- Ocean freight indexes have plunged in recent weeks, breaking a longer term uptrend line that has been established since early 2016. Changes in ocean freight values are nuanced, but we suspect lower than expected Chinese growth and ongoing world trade barriers have softened demand for vessels. The global economy needs a boost.
- Chicago grain/soy prices continue their choppy action without a lasting trend. Traders are frustrated as politics battle fundamentals. US and Brazilian farmers are not willing to sell a break amid low cash basis bids and no one wants to buy a Chicago rally without knowing that the US/China have cut a deal for a specific dollar amount for US agriculture goods. Add in the uncertainty of Presidential tweets and you end up with Chicago markets that jump around in a range. Little of the range trade forecastable and all that end users can do is secure sharp breaks while farmers can sell sharp rallies (which is what keeps the Chicago in a range, with lots of noise in between).
- Chicago traders estimate that funds have sold 2,100 contracts of wheat and 6,000 contracts of corn, while buying 2,400 contracts of soybeans. In soy products, funds have bought 2,200 contracts of meal while being flat in oil.
- US weekly export sales for the week ending Dec 20 were; 19.3 million bu of US wheat, 66.9 million bu of US corn, and 87.9 million bu of US soybeans. For their respective crop years to date, the US has sold 632 million bu of US wheat (down 79 million or 11%), 1,233 million bu of corn (up 187 million or 18%), and 1,100 million bu of US soybeans (down 384 million or 26%). The sales were better than expected.
- China booked 1.466 million mt of soybeans (53.8 million bu) in the week ending Dec 20 with crop year sales expanding to 3.5 million mt. This helps confirm that the Government purchases of early January of 2.0 million mt helped push China above the 5.0 million mt of total US soybean purchases for their reserve. China had 500,000 mt of purchases on the books before the December G20 Argentine agreement.
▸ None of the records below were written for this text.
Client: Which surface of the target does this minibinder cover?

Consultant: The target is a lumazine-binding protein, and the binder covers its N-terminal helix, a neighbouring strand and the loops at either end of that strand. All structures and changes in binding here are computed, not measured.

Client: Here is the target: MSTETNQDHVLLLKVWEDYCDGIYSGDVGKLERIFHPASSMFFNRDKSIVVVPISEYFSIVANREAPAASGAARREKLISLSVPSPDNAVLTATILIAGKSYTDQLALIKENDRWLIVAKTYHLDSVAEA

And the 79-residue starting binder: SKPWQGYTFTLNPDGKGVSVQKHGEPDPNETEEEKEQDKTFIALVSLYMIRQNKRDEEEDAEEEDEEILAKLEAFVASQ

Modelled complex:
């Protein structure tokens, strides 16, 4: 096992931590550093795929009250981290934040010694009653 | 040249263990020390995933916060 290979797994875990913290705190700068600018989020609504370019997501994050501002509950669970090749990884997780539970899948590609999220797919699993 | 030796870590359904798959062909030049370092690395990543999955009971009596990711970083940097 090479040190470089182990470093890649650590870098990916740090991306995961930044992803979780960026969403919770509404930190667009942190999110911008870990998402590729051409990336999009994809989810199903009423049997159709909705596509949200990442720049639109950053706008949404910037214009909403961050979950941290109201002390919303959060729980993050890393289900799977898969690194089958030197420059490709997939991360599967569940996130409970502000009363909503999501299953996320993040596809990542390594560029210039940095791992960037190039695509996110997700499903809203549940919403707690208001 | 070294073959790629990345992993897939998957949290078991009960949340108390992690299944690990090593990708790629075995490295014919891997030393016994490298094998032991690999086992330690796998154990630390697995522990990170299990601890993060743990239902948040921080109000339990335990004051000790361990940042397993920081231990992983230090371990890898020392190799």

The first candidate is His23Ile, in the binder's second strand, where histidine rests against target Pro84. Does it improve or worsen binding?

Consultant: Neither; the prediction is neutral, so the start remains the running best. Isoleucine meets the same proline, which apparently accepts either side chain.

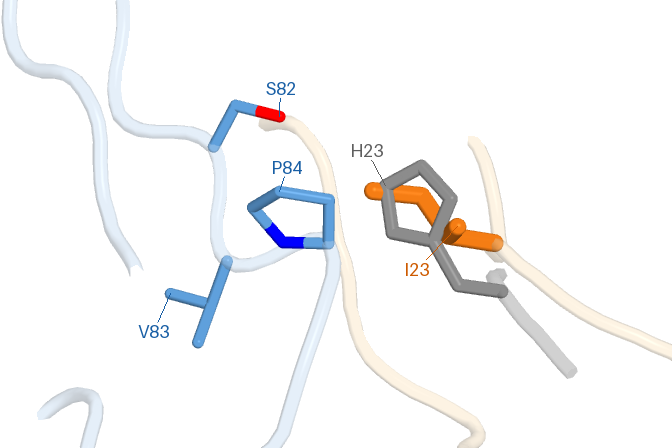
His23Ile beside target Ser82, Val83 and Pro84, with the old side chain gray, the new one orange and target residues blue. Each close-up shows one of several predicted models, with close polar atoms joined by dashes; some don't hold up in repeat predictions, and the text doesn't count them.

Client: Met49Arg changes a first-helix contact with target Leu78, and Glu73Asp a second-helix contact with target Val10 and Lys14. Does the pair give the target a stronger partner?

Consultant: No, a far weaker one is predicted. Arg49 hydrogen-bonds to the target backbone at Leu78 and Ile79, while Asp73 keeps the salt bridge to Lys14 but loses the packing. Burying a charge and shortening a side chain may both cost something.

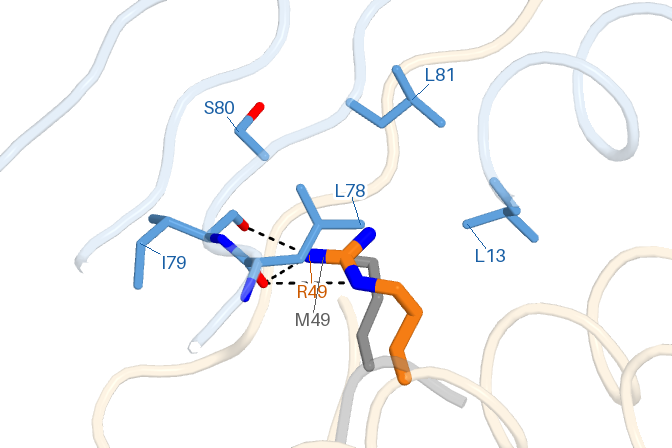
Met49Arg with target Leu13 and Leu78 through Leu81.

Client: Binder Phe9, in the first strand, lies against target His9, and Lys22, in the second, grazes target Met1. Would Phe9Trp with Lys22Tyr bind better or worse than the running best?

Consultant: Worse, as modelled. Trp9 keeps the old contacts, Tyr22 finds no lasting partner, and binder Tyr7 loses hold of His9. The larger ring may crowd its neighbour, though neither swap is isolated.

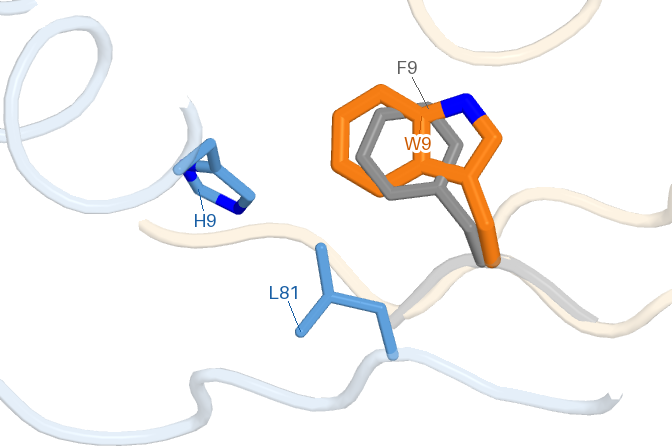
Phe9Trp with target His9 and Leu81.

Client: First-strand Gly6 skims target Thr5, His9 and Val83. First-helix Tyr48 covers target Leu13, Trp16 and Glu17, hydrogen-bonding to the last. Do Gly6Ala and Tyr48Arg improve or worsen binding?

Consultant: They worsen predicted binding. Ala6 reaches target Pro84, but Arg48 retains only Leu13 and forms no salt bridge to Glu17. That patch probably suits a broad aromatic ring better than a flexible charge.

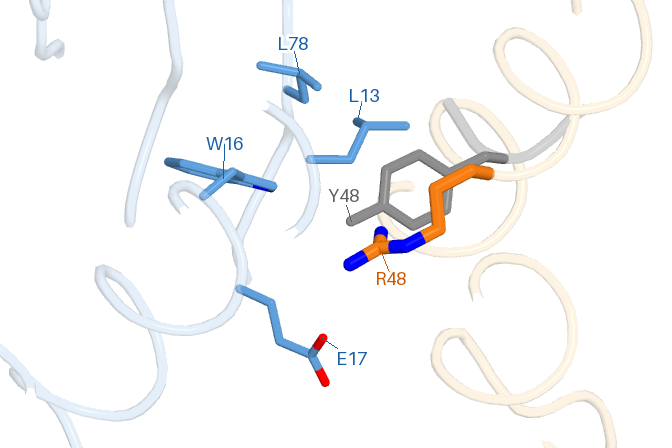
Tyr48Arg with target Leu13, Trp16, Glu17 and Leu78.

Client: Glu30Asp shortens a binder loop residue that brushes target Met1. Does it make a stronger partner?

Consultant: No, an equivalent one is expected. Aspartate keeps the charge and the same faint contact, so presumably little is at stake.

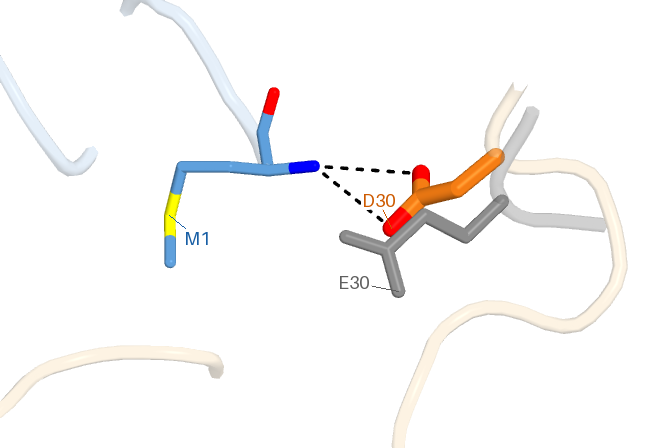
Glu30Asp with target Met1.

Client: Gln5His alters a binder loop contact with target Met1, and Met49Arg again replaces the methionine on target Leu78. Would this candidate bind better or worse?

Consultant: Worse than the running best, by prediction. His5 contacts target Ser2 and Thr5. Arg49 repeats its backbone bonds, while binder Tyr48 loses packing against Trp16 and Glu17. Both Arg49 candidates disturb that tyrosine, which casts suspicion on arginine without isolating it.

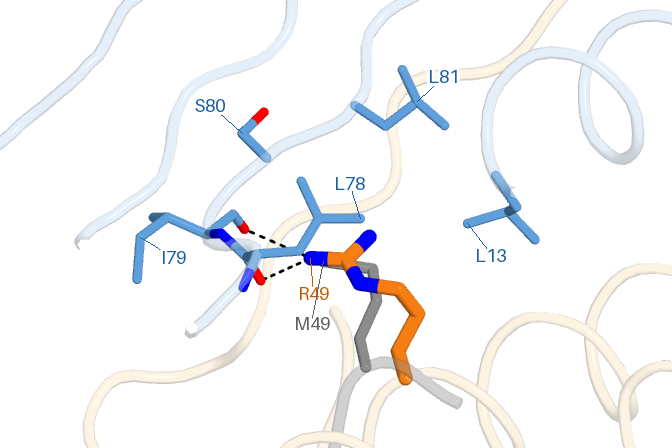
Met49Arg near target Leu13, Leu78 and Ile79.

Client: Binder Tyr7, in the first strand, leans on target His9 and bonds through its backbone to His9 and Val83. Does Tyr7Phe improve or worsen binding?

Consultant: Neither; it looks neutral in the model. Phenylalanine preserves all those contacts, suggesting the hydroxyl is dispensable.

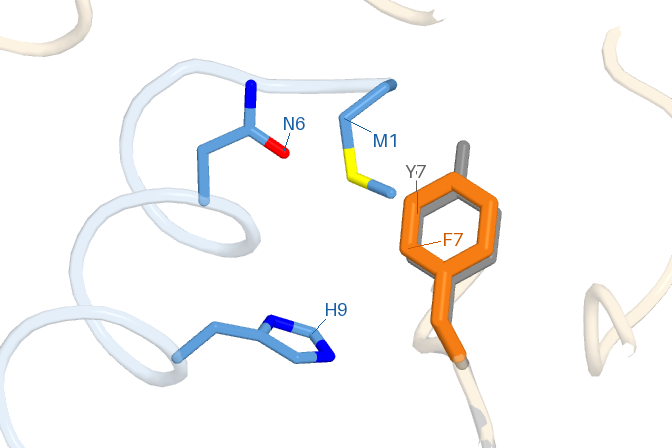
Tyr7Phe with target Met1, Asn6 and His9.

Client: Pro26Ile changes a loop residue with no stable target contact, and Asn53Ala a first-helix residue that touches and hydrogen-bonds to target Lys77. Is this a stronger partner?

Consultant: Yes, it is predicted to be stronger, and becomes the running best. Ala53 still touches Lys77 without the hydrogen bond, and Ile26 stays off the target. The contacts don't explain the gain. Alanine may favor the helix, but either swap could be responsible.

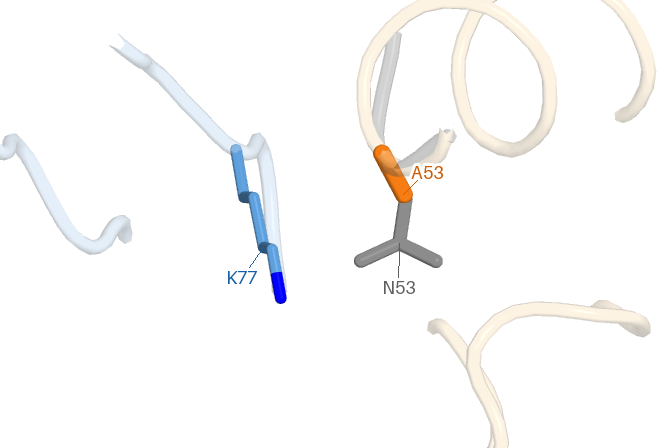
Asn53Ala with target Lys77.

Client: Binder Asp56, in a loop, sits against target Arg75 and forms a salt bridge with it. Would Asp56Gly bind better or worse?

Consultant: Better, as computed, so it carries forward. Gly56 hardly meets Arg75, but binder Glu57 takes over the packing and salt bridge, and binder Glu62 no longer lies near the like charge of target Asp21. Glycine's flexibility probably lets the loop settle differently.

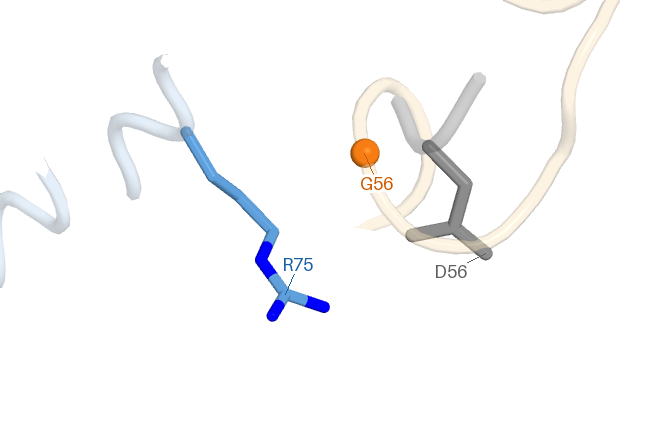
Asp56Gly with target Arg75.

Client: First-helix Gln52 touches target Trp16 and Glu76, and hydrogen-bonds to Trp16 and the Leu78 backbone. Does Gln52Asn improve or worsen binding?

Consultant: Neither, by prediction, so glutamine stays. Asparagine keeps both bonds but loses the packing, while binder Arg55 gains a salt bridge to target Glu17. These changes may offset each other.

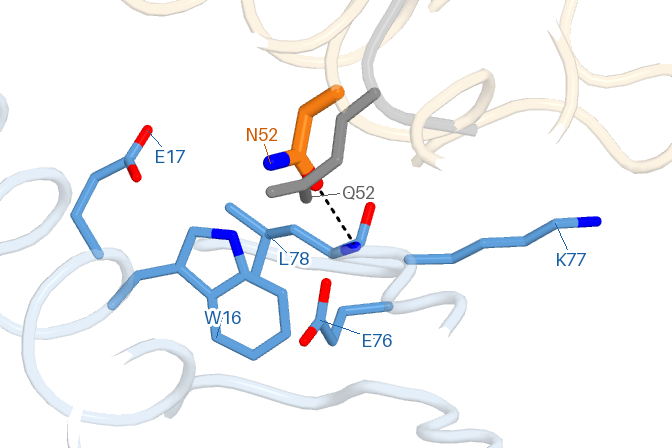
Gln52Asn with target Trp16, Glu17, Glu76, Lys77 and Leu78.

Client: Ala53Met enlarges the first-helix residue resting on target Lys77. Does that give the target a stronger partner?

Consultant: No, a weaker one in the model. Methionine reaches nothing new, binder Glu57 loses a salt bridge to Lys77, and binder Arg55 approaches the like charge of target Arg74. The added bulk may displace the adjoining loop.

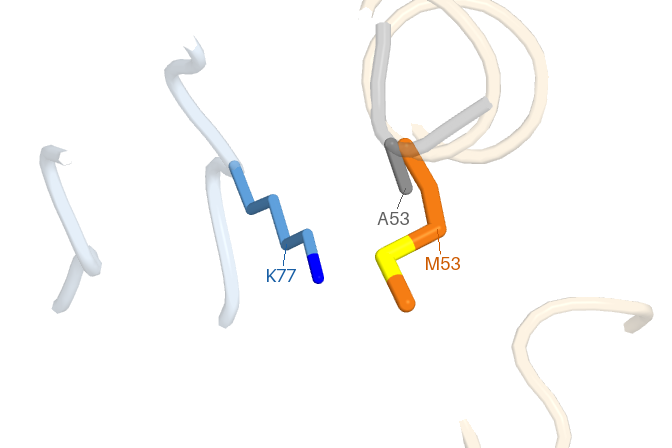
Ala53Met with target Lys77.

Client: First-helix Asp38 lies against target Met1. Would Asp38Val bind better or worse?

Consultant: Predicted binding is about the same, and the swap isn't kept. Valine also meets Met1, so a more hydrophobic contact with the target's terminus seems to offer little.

- Egypt showed up as securing two cargoes of US HRW wheat with another cargo to an unknown destination (rumoured to be Egyptian privates). The sales confirm that US HRW wheat is working into North Africa as the Russian market continued its rally. US wheat should be working into many other world destinations. US soymeal sales were a large 427,400 mt with sales to Columbia, the Philippines and Mexico. President Trump wants to meet with Chinese President Xi in late February. The meeting is expected to finish hashing out the hard details of an IP deal. We hear that progress is being scored but getting all of the details of trade/IP protection adherence will take more work.
- The midday GFS S American weather forecast is little changed from the morning run with better rains across N and E Brazil. Mato Gross Do Sul and Paraguay remain in need of rain, but the area of concern is shrinking farther north. Better rain falls across key areas of Mato Grosso, Goias and Minas Gerais (45-50% of soy production) in the 7-15 day period. The soy harvest across the north is advancing quickly and weather will be of reduced concern after Feb 10. Argentine weather is improved and trend plus yield prospects persist. No extreme Argentine heat is foreseen, and the crop prospects here are vastly improved from last year.
- China will be asked to secure US ag and manufactured products on the back of the Washington Trade Talks. Debate rages on as to what ag products will be included. Our bet is that it will be grains as China pledged in 2001 as a new WTO member to secure 9.6 million mt of wheat and 7.20 million mt under TRQ from the world. China never made these purchases. It is time that China adhere to its promises and act like the world’s second largest economy. Hope remains for US/China trade progress.